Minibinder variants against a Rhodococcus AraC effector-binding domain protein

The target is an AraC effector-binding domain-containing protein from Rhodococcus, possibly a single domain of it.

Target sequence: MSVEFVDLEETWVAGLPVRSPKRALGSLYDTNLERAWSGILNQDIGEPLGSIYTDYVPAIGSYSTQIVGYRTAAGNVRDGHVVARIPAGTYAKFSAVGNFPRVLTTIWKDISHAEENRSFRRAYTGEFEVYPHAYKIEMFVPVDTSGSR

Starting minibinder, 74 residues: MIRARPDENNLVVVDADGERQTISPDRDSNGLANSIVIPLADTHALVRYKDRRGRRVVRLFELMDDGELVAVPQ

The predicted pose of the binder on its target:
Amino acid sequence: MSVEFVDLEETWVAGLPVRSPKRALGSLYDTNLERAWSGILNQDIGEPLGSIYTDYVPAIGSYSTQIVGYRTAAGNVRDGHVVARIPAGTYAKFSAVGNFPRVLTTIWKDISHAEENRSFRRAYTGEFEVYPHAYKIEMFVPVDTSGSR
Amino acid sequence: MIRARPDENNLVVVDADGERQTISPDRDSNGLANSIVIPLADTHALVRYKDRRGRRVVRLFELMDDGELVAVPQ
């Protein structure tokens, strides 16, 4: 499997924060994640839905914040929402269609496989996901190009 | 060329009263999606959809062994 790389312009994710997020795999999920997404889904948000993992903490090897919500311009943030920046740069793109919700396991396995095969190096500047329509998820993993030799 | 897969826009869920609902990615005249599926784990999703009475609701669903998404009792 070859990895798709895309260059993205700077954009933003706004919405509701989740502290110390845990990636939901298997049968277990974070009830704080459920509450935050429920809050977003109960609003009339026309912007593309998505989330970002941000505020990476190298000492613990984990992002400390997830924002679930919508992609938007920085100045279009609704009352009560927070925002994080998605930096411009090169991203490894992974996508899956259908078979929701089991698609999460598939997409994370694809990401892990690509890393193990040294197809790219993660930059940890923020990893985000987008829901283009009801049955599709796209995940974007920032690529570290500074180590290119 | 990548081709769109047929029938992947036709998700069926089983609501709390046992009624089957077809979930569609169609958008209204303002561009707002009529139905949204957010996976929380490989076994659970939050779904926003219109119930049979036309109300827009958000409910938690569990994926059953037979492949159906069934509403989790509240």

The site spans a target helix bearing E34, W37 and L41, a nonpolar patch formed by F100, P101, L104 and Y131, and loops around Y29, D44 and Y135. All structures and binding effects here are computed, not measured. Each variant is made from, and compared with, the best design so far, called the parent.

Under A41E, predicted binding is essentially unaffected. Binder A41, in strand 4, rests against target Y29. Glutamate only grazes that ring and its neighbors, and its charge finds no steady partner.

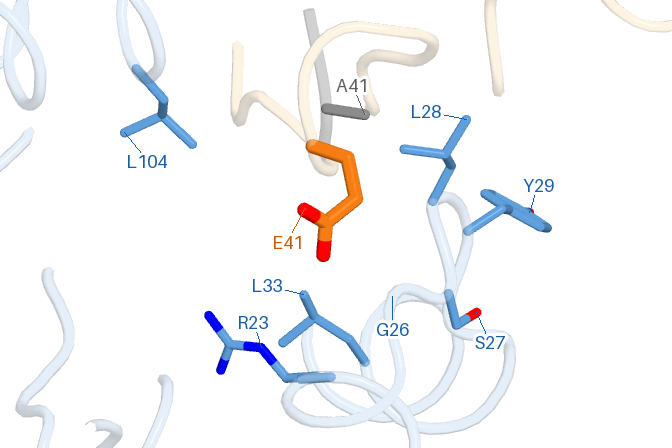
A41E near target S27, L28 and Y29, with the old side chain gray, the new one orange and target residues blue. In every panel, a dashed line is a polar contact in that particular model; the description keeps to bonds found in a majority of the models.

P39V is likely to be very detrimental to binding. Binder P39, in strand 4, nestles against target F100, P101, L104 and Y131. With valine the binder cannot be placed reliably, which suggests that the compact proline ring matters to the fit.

################

** Task directions **
Retype every record above word for word, leaving out any pictures.

** Solution for this exercise **
Minibinder variants against a Rhodococcus AraC effector-binding domain protein

The target is an AraC effector-binding domain-containing protein from Rhodococcus, possibly a single domain of it.

Target sequence: MSVEFVDLEETWVAGLPVRSPKRALGSLYDTNLERAWSGILNQDIGEPLGSIYTDYVPAIGSYSTQIVGYRTAAGNVRDGHVVARIPAGTYAKFSAVGNFPRVLTTIWKDISHAEENRSFRRAYTGEFEVYPHAYKIEMFVPVDTSGSR

Starting minibinder, 74 residues: MIRARPDENNLVVVDADGERQTISPDRDSNGLANSIVIPLADTHALVRYKDRRGRRVVRLFELMDDGELVAVPQ

The predicted pose of the binder on its target:
Amino acid sequence: MSVEFVDLEETWVAGLPVRSPKRALGSLYDTNLERAWSGILNQDIGEPLGSIYTDYVPAIGSYSTQIVGYRTAAGNVRDGHVVARIPAGTYAKFSAVGNFPRVLTTIWKDISHAEENRSFRRAYTGEFEVYPHAYKIEMFVPVDTSGSR
Amino acid sequence: MIRARPDENNLVVVDADGERQTISPDRDSNGLANSIVIPLADTHALVRYKDRRGRRVVRLFELMDDGELVAVPQ
């Protein structure tokens, strides 16, 4: 499997924060994640839905914040929402269609496989996901190009 | 060329009263999606959809062994 790389312009994710997020795999999920997404889904948000993992903490090897919500311009943030920046740069793109919700396991396995095969190096500047329509998820993993030799 | 897969826009869920609902990615005249599926784990999703009475609701669903998404009792 070859990895798709895309260059993205700077954009933003706004919405509701989740502290110390845990990636939901298997049968277990974070009830704080459920509450935050429920809050977003109960609003009339026309912007593309998505989330970002941000505020990476190298000492613990984990992002400390997830924002679930919508992609938007920085100045279009609704009352009560927070925002994080998605930096411009090169991203490894992974996508899956259908078979929701089991698609999460598939997409994370694809990401892990690509890393193990040294197809790219993660930059940890923020990893985000987008829901283009009801049955599709796209995940974007920032690529570290500074180590290119 | 990548081709769109047929029938992947036709998700069926089983609501709390046992009624089957077809979930569609169609958008209204303002561009707002009529139905949204957010996976929380490989076994659970939050779904926003219109119930049979036309109300827009958000409910938690569990994926059953037979492949159906069934509403989790509240």

The site spans a target helix bearing E34, W37 and L41, a nonpolar patch formed by F100, P101, L104 and Y131, and loops around Y29, D44 and Y135. All structures and binding effects here are computed, not measured. Each variant is made from, and compared with, the best design so far, called the parent.

Under A41E, predicted binding is essentially unaffected. Binder A41, in strand 4, rests against target Y29. Glutamate only grazes that ring and its neighbors, and its charge finds no steady partner.

A41E near target S27, L28 and Y29, with the old side chain gray, the new one orange and target residues blue. In every panel, a dashed line is a polar contact in that particular model; the description keeps to bonds found in a majority of the models.

P39V is likely to be very detrimental to binding. Binder P39, in strand 4, nestles against target F100, P101, L104 and Y131. With valine the binder cannot be placed reliably, which suggests that the compact proline ring matters to the fit.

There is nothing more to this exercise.